Amy Tyler - Interlochen, MI
407 – Creating the Yarn You Want
545 – The Basics of Flick Carding
566 – Mechanics of Your Wheel
607 – Spinning with Commercial Yarns
806 – Blending Board: Basics & More
Amy has degrees in modern dance, kinesiology, and physiology. Her art and science backgrounds give her a keen understanding of learning movement skills, composition, pattern recognition, and systematic exploration. She translates that understanding into practical approaches to spinning techniques, highlighting the creative dance and mechanical feat that is spinning. She teaches spinning and knitting at venues across the country and is well known for her animated and engaging teaching style. Amy has published articles in PLY Magazine and Spin-Off. You can find out more about her work on her website, www.stonesockfibers.com and on her Blog, stonesockblog.blogspot.com
Diana L. Armes Wallace - Alton, MO
687 – Blending Fibers with a Hackle
Loving the fibers of wool, mohair and angora, Diana mixes and creates all sorts of fibers things. She enjoys using old world processing tools: combs and hackles are a mainstay in her fiber processing. Collecting and growing natural dye stuff on the farm, along with some purchased items rounds out her menagerie of fiber products.

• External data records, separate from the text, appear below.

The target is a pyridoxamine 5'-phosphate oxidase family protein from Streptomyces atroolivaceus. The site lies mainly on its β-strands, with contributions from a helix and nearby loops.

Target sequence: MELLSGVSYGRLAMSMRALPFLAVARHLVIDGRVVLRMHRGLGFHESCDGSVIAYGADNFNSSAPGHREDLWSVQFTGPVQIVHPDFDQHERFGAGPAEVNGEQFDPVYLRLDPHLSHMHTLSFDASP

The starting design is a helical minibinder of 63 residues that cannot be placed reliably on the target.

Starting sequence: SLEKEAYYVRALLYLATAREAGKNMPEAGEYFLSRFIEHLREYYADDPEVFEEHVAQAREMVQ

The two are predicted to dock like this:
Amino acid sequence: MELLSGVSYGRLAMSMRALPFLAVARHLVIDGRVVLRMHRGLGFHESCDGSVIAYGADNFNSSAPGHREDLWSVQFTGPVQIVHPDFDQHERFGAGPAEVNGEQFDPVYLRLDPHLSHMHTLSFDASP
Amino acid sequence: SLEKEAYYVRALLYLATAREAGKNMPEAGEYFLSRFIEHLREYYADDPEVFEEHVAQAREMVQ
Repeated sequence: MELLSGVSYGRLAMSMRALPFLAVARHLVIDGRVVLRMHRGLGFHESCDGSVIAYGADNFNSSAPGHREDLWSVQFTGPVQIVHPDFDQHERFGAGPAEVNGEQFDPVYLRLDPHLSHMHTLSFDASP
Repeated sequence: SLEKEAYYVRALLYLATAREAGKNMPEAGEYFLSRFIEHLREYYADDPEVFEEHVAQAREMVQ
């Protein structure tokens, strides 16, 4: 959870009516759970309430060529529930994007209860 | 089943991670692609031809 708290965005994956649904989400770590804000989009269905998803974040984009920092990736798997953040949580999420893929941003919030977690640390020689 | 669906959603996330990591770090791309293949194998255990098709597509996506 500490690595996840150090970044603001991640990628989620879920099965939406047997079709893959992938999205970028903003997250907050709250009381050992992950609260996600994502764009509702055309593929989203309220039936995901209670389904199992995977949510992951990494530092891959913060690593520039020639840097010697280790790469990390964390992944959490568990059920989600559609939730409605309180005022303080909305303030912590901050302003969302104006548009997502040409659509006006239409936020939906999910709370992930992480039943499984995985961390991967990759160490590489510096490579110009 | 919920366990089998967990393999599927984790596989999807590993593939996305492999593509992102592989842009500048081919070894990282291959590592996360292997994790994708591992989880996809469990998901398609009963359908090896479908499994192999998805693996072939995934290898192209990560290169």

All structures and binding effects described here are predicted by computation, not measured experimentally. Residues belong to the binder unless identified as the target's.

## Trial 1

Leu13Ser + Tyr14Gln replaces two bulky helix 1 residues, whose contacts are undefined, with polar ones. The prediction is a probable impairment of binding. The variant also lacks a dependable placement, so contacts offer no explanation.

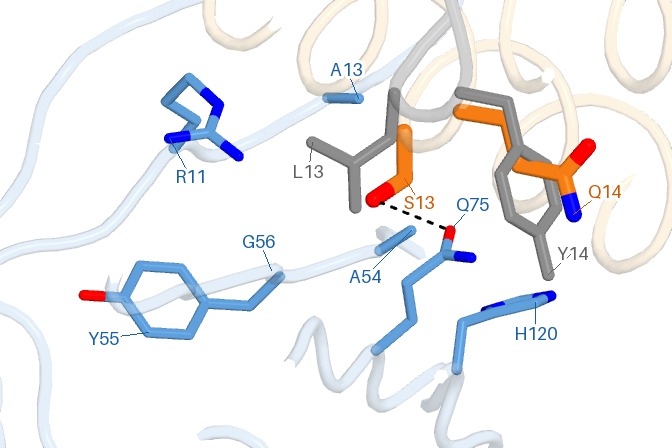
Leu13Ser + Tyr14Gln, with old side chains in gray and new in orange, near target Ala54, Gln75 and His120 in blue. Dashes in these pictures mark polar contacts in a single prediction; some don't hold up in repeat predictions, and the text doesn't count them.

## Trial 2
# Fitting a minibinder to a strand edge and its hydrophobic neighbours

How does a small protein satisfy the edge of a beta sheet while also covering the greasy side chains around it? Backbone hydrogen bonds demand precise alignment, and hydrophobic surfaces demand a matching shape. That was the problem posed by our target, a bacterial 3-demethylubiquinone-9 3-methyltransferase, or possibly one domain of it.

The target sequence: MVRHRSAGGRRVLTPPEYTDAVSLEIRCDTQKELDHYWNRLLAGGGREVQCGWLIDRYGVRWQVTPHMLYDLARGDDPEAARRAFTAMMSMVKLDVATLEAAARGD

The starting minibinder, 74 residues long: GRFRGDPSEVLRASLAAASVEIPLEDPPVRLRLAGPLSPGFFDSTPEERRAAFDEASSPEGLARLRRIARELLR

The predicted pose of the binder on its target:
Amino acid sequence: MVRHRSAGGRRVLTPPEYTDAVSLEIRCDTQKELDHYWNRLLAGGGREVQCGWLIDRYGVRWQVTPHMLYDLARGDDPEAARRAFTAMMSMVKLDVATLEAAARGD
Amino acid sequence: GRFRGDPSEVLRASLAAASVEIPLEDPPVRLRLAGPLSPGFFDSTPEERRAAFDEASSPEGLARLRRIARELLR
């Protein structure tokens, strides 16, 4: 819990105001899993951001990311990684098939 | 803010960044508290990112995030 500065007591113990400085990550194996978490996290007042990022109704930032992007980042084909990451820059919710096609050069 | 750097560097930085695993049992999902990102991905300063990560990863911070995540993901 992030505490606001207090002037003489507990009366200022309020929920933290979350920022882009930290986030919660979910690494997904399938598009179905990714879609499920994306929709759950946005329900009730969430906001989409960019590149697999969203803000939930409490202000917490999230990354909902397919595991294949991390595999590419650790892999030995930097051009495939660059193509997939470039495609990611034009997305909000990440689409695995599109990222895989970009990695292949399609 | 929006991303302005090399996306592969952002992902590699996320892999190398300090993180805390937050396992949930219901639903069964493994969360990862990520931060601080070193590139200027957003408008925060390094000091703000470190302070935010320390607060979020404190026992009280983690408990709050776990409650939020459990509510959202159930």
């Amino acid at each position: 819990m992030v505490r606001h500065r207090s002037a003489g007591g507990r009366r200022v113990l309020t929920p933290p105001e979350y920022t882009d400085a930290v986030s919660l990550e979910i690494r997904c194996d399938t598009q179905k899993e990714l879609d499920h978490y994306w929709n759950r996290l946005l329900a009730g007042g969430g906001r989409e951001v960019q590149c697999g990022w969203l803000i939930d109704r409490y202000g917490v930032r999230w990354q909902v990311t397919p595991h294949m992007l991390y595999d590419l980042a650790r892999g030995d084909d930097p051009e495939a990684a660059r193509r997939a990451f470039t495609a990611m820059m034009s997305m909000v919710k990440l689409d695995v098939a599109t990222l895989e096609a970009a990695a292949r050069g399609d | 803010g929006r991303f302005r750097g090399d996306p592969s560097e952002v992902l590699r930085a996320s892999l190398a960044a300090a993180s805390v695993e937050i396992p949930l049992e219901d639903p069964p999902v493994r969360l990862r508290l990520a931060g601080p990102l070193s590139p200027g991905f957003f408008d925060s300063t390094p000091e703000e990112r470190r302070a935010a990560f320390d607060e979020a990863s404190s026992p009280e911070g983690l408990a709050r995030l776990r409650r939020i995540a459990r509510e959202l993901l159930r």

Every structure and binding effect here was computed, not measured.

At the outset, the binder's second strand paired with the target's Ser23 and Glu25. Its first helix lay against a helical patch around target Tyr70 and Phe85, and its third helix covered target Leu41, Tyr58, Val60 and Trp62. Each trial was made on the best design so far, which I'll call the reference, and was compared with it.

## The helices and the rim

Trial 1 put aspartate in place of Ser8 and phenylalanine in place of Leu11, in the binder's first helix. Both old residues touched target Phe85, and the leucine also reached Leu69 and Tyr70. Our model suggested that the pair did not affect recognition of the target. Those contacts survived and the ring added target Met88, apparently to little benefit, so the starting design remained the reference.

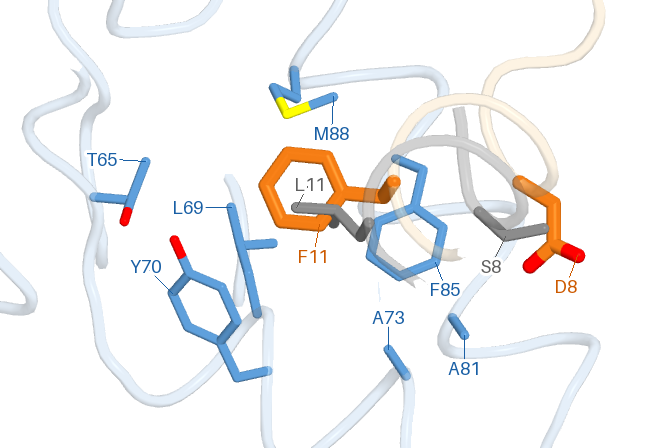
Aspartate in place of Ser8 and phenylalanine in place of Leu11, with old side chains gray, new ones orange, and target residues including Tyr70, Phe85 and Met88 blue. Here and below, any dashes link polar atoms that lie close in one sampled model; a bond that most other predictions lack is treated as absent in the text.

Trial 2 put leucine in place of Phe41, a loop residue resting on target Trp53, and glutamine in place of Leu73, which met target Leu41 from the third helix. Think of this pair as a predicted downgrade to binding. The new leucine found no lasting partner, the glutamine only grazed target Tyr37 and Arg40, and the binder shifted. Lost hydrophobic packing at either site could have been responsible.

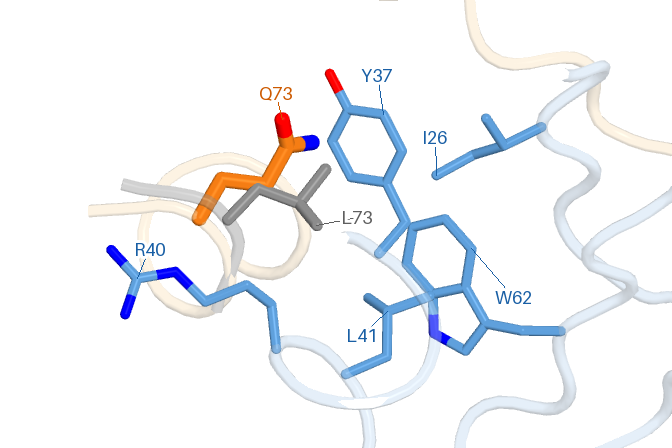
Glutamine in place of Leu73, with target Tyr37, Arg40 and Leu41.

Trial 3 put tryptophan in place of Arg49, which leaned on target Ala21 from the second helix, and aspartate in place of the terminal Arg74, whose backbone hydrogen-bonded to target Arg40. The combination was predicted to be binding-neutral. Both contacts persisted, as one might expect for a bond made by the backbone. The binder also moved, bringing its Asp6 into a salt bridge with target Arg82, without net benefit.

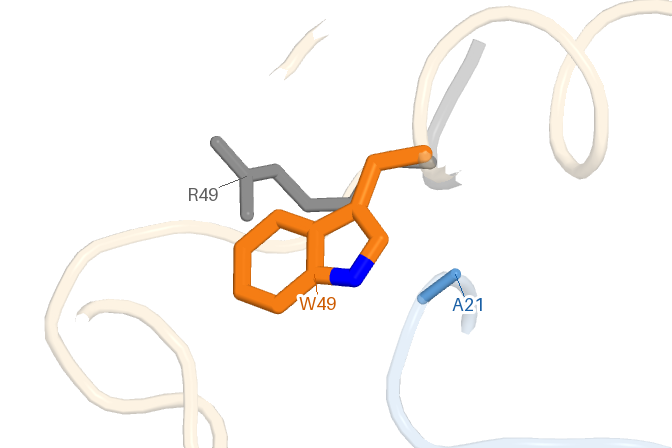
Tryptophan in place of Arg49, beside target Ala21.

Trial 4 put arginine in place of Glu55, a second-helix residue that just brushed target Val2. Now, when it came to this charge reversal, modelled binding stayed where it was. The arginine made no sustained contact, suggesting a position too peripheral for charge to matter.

Erin Whalen- Whitewater, WI
807 – Needle Felted Hanging Fairy
Erin is a long-time fiber artist who enjoys crocheting, spinning, weaving, needle felting and wet felting. She has been needle felting for over seven years. Several of her needle felted dolls were featured in Art Doll Quarterly magazine last winter. She has also won several Reserve Champion awards in the Design Competition at the Wisconsin Sheep & Wool Festival with her needle felted and wet felted creations. Most of all, Erin loves teaching others. She has taught workshops at the Midwest Fiber Frolic, Wisconsin Sheep & Wool Festival, and at Wool Warp and Wheel. Erin is an experienced and patient instructor and welcomes students of all ages and skill levels
Emily Wohlscheid- Battle Creek, MI
505 – Spin & Create: Handspun Wirecore Yarn
Emily has loved fiber, jewelry, and sparkly things since she can remember. After receiving her BFA from Adrian College, where she studied metalsmithing and textile techniques, she learned to spin as a way to get back in the classroom. Now she creates handcrafted jewelry and hand dyed fiber goods for her business, Bricolage Studios, and teaches classes and workshops throughout the United States on spinning, fiber preparation, and jewelry/metalsmithing. Emily works from a cooperative fiber studio in Kalamazoo, MI where she enjoys the camaraderie of her studio mates and the occasional pint from the attached brewery.
Proposals submitted after March 1 will be held for consideration for the following year's classes.